Puru Raaj Kumar (born 30 March 1970) is an Indian actor who works in Hindi films. He is the son of actor Raaj Kumar and is married to Croatian model Koraljika Grdak.

==Early life and education==
Puru Raaj Kumar was born in Bombay, Maharashtra, India to a Kashmiri Pandit father, Raaj Kumar and Gayatri (original name Jennifer), an Anglo-Indian. Raaj Kumar was an actor, and Jennifer an air hostess. Puru was a student of Gettysburg College where he majored in economics, psychology and theatre.

==Career==
Kumar's first film Bal Bramhachari was released in 1996, where his co-star was Karisma Kapoor. In 2000, he did Hamara Dil Aapke Paas Hai where he played a negative role, and Mission Kashmir. In the following years his releases included Khatron Ke Khiladi (2001), Dushmani (2002), LOC Kargil (2003).

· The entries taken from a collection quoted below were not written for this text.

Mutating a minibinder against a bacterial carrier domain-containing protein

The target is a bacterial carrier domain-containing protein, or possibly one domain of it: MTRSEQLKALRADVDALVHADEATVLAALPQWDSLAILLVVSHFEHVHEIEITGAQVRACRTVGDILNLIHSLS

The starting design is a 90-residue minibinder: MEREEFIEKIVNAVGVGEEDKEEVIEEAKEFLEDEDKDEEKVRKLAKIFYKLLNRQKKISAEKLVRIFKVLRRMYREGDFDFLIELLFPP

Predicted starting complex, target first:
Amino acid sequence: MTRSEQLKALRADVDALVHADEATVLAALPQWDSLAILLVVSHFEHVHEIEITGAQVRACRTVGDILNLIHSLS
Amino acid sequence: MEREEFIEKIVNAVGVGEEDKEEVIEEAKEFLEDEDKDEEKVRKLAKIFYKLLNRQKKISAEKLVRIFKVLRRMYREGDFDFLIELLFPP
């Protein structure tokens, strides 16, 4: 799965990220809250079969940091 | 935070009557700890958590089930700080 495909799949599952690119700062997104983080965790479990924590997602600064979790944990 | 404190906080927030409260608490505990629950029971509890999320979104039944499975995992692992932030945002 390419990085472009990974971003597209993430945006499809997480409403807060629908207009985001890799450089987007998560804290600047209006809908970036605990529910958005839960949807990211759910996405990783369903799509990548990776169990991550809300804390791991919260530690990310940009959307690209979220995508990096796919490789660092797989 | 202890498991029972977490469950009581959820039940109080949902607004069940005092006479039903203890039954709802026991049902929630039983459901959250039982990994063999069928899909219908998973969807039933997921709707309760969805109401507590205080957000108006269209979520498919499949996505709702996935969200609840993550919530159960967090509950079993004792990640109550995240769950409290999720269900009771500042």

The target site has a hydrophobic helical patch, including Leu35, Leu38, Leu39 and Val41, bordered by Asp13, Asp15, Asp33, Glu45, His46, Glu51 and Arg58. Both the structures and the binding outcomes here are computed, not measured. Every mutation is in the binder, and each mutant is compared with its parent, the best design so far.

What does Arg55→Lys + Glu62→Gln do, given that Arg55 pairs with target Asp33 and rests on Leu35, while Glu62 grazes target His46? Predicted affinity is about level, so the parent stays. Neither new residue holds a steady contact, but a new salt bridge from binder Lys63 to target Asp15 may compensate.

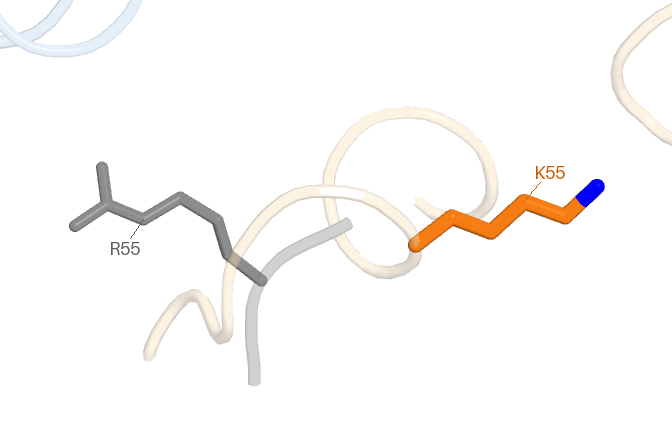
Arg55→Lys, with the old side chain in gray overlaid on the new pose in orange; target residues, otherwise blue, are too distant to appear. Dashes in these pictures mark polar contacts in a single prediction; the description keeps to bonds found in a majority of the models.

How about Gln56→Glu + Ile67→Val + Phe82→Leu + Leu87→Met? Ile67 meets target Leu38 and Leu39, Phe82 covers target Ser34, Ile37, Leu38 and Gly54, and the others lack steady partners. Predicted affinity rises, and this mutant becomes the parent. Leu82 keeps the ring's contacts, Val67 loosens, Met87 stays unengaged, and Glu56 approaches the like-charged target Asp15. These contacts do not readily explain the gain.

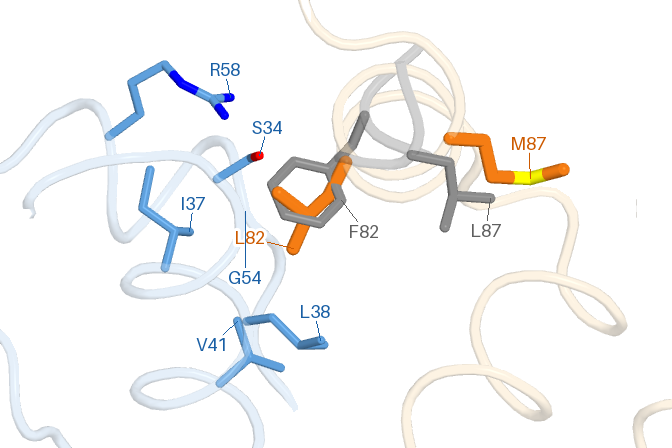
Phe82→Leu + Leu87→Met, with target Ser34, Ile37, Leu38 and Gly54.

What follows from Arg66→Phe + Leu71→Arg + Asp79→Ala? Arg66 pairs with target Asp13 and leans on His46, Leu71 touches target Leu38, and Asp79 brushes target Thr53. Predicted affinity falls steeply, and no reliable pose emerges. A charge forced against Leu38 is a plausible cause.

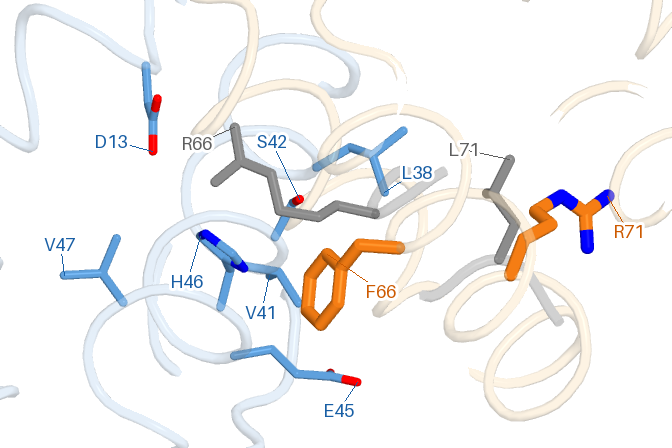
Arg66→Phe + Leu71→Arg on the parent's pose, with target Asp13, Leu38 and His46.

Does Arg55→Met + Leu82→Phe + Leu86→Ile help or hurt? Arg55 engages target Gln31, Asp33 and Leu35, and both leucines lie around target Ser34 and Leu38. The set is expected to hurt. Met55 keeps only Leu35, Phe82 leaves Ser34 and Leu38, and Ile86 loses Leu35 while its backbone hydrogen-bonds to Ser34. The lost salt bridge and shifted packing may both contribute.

After several flops at the box office, Kumar was not able to establish a strong footing in Bollywood. He acted in Jaago in 2004. After more than two years, his film Umrao Jaan (2006) was released. His latest film was Action Jackson (2014) where he played the role of ACP Shirke.

==Filmography==

| Year | Film | Role | Notes |
|---|---|---|---|
| 1996 | Bal Bramhachari | Mahavir / Pawan | Debut film |
| 2000 | Hamara Dil Aapke Paas Hai | Babloo |  |
| 2000 | Mission Kashmir | Malik Ul Khan |  |
| 2001 | Khatron Ke Khiladi | Ranjha Hindustani |  |
| 2001 | Uljhan | Varun |  |
| 2001 | Arjun Devaa | Devaa |  |
| 2002 | Bharat Bhagya Vidhata | National Security Guard Major Abdul Hamid |  |
| 2002 | Vadh | Aryan |  |
| 2002 | Inth Ka Jawab Patthar | Devendra |  |
| 2002 | Dushmani |  |  |
| 2003 | LOC Kargil | Bhim Bahadur Dewan |  |
| 2004 | Jaago | Elias Ansari |  |
| 2006 | Umrao Jaan | Gauhar Mirza |  |
| 2007 | Dosh | Vishant V. Chopra / Vishant V. Mehta |  |
| 2010 | Veer | Kunwar Gajendra Singh |  |
| 2014 | Action Jackson | ACP Shirke |  |

==Personal life==
Kumar married Croatian model, Koraljika Grdak on 14 October 2011 in Zagreb.

==Legal Troubles==
On 17 December 1993, Kumar ran his car over eight people who were sleeping on a pavement in Bandra, Mumbai. Three people died in this accident. It is also said that he was drunk at that time and was arrested for this incident. Later, he was released. It is said that the matter was settled out of court and he had to pay fine for this mishap.